PROBLEM TO SOLVE >>
Please count the lines in these records that contain "MSRAERRLEEARRRYGEALARLRELSAEFERVVDPSGEFSEDAMERFLDEHLDEIFALRDAMRVELRKILRR" and give only that count.

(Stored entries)
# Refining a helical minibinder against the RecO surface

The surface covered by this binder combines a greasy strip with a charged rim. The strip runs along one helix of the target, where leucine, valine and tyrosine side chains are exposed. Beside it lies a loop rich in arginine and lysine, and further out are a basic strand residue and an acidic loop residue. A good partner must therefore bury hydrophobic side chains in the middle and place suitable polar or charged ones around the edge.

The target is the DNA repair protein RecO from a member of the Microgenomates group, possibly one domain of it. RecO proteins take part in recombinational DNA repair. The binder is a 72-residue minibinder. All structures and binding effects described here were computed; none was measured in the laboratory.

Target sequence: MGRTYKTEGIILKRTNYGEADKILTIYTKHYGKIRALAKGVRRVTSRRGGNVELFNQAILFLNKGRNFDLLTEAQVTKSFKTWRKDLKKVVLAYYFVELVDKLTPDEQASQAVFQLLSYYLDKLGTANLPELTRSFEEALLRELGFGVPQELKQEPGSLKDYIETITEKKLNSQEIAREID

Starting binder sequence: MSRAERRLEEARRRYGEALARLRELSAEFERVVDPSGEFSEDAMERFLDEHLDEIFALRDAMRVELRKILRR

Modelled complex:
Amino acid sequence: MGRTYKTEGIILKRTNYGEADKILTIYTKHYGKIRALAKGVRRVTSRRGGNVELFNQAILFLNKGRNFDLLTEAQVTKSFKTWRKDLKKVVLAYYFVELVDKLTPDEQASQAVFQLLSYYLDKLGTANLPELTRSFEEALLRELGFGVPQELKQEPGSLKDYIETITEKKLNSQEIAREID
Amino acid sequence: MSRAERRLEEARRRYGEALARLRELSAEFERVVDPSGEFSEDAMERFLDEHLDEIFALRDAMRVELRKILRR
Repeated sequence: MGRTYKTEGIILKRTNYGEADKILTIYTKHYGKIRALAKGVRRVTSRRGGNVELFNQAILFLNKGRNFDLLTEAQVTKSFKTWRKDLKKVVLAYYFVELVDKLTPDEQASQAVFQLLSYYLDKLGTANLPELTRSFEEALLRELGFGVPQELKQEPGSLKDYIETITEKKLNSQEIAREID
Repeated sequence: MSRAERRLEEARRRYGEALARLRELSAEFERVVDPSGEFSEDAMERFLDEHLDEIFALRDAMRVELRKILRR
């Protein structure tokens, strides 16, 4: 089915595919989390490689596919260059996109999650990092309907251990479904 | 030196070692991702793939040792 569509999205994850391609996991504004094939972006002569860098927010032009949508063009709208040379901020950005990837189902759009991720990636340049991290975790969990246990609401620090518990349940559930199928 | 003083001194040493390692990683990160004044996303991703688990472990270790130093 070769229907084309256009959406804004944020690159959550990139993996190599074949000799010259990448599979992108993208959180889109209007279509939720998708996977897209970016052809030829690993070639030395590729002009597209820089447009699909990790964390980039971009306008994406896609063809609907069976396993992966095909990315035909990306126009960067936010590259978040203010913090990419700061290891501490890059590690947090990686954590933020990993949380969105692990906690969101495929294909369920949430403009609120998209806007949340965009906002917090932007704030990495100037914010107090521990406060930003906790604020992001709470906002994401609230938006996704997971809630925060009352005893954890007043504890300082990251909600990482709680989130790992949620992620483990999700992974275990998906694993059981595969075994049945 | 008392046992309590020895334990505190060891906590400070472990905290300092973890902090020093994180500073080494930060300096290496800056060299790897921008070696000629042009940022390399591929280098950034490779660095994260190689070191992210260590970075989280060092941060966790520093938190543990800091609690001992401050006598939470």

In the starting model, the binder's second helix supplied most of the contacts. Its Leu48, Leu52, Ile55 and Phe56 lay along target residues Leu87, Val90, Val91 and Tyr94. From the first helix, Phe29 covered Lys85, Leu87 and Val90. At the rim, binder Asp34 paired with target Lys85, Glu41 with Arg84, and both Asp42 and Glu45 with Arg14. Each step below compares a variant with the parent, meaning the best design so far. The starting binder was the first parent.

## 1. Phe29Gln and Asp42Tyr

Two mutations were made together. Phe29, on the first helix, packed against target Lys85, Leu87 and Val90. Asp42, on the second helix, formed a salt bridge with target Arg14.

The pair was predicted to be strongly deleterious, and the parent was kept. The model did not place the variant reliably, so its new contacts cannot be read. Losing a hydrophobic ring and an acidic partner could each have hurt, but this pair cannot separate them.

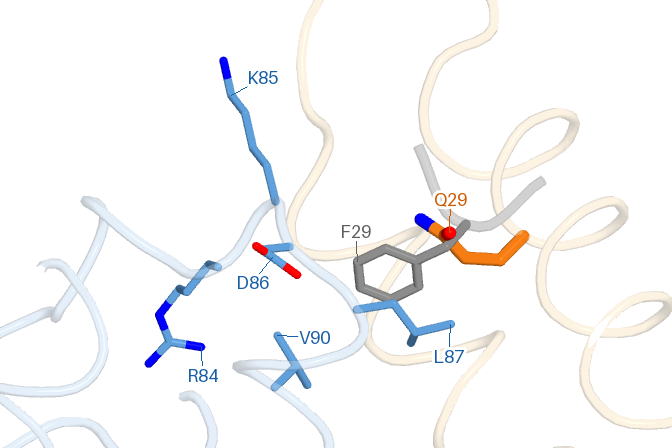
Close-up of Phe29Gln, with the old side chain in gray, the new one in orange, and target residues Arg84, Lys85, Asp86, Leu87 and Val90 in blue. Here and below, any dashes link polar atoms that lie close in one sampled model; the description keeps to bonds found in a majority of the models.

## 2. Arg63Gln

RESULT FOR THIS EXERCISE >>
3